Species of shrub endemic to Western Australia

Grevillea yorkrakinensis is a species of flowering plant in the family Proteaceae and is endemic to the southwest of Western Australia. It is a small, compact, spreading shrub with linear leaves, and clusters of red to yellowish-orange flowers arranged in groups of up to 5, the styles red to yellow or greenish.

==Description==
Grevillea yorkrakensis is a dense, spreading shrub that typically grows to a height of 40 cm. Its leaves are linear, 3–18 mm long, 0.6–1.2 mm wide and often glaucous. The edges of the leaves are rolled under, concealing the lower surface, apart from the mid-vein, and the upper surface is glabrous. The flowers are arranged in erect clusters of 2 to 5 in leaf axils and on the stems on a rachis 0.5–3 mm long. The flowers are red to yellowish-orange with a red to yellow or greenish style, the pistil 17–22 mm long.

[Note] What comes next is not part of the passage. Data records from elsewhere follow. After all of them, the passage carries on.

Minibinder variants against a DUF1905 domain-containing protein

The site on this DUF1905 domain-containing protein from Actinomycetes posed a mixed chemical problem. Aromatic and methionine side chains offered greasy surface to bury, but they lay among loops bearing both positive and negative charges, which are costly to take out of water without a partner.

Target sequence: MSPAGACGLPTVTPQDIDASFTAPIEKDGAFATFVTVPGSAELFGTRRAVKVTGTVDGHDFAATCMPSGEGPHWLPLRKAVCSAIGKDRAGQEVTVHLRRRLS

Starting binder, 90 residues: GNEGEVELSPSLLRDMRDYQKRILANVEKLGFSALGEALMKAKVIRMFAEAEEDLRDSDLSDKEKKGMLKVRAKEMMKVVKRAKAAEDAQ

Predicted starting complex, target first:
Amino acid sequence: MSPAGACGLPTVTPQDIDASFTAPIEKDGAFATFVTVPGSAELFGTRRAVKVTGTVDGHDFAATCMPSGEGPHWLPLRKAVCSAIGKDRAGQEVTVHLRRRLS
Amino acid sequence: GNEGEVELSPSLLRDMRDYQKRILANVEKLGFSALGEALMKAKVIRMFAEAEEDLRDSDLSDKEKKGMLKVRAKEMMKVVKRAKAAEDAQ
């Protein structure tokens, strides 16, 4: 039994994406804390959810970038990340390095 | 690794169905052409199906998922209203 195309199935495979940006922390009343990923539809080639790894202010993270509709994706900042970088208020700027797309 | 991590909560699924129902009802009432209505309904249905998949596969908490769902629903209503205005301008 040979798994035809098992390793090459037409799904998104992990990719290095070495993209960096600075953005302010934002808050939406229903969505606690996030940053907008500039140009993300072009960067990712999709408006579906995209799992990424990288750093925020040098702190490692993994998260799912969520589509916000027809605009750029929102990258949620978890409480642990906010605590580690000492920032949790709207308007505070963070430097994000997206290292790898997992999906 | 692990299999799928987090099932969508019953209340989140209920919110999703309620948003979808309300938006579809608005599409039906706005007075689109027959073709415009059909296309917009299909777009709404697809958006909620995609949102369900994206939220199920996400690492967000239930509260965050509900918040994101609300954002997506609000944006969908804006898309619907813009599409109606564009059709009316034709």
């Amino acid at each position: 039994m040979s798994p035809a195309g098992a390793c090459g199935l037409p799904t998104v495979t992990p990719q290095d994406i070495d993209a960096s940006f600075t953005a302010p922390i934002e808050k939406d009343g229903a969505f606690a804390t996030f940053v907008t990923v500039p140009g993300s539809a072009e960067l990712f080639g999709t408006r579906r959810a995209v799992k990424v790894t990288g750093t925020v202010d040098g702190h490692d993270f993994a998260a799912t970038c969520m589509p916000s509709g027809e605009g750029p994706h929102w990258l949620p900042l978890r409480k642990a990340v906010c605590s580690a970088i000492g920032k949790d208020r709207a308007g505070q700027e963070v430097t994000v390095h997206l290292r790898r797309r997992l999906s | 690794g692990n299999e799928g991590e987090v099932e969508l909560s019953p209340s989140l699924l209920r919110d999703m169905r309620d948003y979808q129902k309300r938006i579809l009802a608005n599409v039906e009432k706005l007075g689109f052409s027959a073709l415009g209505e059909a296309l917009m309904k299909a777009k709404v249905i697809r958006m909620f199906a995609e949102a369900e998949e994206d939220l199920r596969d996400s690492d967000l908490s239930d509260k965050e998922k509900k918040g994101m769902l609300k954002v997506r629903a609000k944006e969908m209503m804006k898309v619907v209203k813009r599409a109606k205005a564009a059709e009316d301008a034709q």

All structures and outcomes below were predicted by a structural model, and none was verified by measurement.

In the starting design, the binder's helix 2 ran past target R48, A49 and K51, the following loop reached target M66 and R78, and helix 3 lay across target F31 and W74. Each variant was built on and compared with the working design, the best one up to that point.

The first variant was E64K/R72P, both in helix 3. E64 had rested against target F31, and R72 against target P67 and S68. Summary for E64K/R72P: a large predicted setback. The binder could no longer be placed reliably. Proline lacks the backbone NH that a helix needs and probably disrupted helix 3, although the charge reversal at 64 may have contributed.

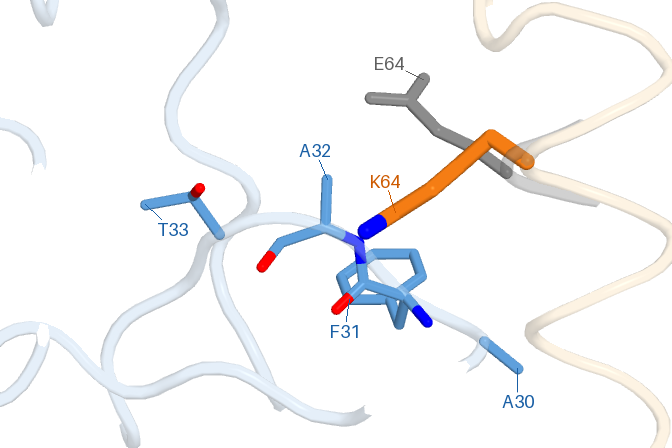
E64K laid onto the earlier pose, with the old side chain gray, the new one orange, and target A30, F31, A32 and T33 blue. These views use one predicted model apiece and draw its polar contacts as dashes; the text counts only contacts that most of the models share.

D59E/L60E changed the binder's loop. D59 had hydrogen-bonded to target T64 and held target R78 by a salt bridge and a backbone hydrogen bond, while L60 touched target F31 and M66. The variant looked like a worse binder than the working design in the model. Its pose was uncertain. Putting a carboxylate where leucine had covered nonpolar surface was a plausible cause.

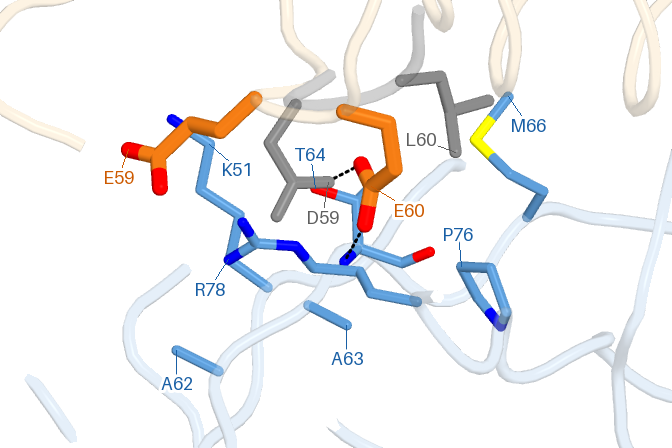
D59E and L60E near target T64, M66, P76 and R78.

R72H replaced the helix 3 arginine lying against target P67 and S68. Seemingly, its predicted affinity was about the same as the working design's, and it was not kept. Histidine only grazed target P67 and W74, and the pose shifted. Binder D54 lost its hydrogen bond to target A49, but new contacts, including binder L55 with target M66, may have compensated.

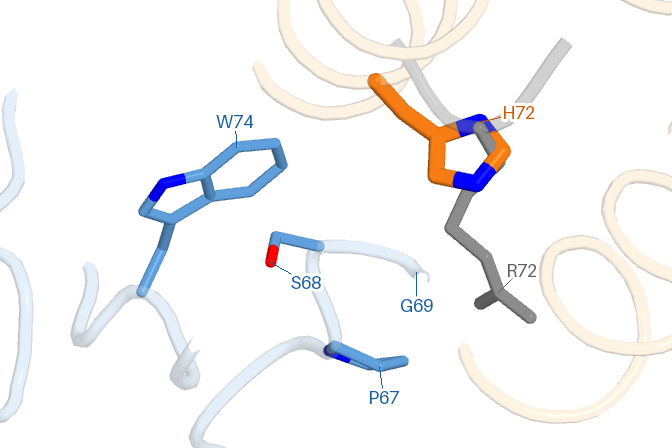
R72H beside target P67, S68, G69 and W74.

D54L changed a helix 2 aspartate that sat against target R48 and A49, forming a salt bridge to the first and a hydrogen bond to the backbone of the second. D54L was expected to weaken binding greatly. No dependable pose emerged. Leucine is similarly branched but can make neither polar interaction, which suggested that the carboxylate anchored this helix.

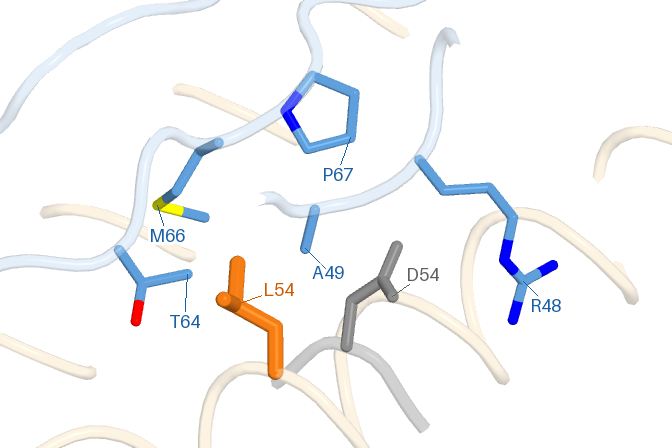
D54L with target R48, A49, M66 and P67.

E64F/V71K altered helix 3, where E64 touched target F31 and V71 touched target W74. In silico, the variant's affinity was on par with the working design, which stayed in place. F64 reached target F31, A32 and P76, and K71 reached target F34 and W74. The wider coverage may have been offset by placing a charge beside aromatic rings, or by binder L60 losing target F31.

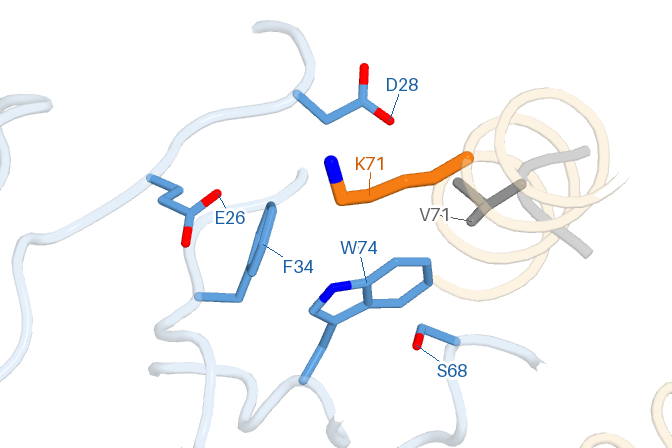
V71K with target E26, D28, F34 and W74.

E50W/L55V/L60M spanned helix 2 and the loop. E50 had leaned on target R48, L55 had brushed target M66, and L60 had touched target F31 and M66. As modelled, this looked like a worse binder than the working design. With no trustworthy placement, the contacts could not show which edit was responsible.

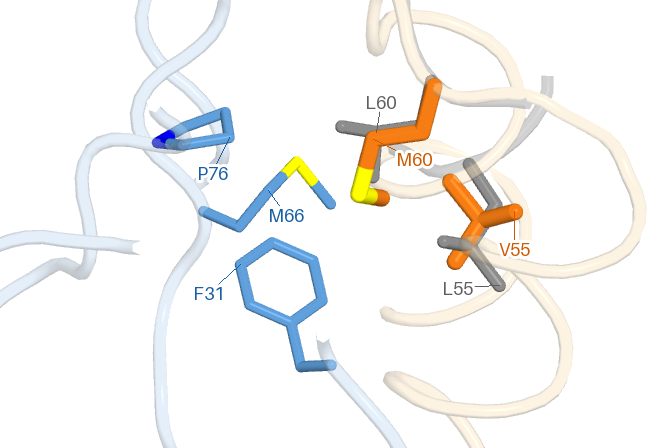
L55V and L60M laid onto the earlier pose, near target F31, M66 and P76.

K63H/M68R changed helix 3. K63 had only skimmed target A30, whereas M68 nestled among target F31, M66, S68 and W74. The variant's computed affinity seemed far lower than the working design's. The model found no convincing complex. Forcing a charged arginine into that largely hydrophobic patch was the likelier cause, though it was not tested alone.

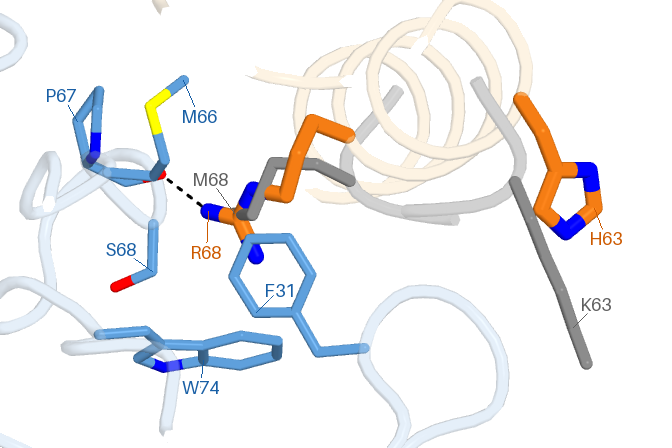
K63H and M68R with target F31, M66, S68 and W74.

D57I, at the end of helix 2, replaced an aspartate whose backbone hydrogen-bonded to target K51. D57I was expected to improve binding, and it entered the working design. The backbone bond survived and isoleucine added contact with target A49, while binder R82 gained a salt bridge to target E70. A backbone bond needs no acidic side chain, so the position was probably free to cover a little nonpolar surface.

Flowering occurs from May to October and the fruit is a narrowly oval to narrowly elliptic follicle 7.0–10.5 mm long.

==Taxonomy==
Grevillea yorkrakensis was first formally described by the botanist Charles Austin Gardner in 1923 in the Journal and Proceedings of the Royal Society of Western Australia from specimens he collected near Yorkrakine in 1922. The specific epithet (yorkrakensis) is a reference to the type location.

==Distribution and habitat==
This grevillea grows in shrubland or mallee scrub between Mount Gibson and Wubin to Hyden in the south, and near Southern Cross, in the Avon Wheatbelt, Coolgardie, Mallee and Yalgoo bioregions of south-western Western Australia.

==Conservation status==
Grevillea yorkrakensis is listed as "not threatened" by the Government of Western Australia Department of Biodiversity, Conservation and Attractions.